*About this exercise*:
Which lines below include "model"? Copy them all.

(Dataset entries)
****************
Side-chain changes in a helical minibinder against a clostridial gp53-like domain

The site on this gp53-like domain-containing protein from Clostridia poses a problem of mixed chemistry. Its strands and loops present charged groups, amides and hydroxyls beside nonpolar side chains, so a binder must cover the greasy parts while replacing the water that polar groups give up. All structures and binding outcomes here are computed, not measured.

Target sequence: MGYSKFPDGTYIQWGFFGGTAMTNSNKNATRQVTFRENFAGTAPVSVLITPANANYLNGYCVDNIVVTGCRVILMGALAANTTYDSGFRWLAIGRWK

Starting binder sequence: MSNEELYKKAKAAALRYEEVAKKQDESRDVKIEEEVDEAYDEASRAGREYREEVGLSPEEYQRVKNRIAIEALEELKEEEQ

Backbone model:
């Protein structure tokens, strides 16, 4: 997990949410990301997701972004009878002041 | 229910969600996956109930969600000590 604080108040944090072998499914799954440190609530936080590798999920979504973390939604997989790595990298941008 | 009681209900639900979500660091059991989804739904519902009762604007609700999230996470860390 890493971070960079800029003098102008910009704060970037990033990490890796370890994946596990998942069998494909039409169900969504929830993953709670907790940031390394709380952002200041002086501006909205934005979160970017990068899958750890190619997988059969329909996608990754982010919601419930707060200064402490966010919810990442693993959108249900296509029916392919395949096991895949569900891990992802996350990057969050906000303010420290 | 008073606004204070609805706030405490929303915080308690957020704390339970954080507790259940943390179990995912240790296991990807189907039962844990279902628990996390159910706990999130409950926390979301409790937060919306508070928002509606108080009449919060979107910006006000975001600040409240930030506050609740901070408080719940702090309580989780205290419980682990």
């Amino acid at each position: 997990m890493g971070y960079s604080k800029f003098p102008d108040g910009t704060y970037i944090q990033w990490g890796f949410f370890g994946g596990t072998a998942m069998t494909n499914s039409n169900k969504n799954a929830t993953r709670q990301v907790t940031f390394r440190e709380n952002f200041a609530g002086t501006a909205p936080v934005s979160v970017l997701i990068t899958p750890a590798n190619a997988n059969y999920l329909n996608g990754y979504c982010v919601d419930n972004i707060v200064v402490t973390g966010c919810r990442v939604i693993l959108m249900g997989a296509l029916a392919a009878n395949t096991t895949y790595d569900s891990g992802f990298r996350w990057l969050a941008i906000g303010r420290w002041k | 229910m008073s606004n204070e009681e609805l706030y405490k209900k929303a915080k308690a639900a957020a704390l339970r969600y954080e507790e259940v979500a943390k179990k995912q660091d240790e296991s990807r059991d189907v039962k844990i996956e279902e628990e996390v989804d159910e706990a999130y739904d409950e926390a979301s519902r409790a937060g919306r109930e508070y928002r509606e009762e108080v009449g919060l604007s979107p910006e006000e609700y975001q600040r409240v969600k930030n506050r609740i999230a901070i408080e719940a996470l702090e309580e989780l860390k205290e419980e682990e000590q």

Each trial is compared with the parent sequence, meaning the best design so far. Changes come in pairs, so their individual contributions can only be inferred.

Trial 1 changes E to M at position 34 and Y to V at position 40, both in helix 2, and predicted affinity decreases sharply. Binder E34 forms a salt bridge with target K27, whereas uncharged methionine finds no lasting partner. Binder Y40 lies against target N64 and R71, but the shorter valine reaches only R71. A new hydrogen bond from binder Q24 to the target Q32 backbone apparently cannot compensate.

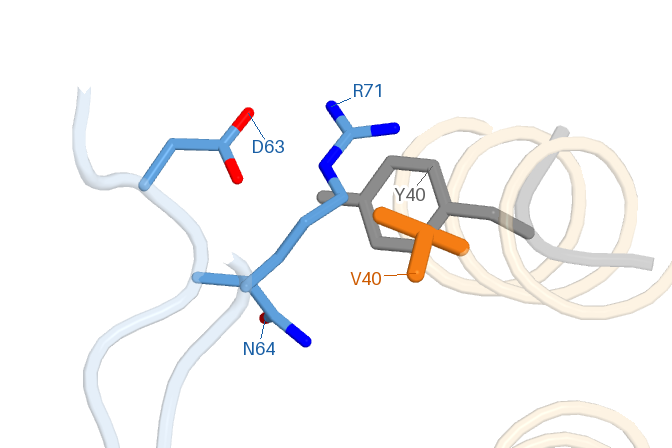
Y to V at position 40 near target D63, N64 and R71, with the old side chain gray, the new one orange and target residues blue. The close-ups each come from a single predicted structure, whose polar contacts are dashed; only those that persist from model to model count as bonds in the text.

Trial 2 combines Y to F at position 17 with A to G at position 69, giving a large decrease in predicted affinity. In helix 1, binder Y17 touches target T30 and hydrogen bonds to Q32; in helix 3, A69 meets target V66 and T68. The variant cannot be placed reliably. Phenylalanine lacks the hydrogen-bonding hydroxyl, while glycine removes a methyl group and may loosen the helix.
****************
*Result*:
Backbone model:
Y to V at position 40 near target D63, N64 and R71, with the old side chain gray, the new one orange and target residues blue. The close-ups each come from a single predicted structure, whose polar contacts are dashed; only those that persist from model to model count as bonds in the text.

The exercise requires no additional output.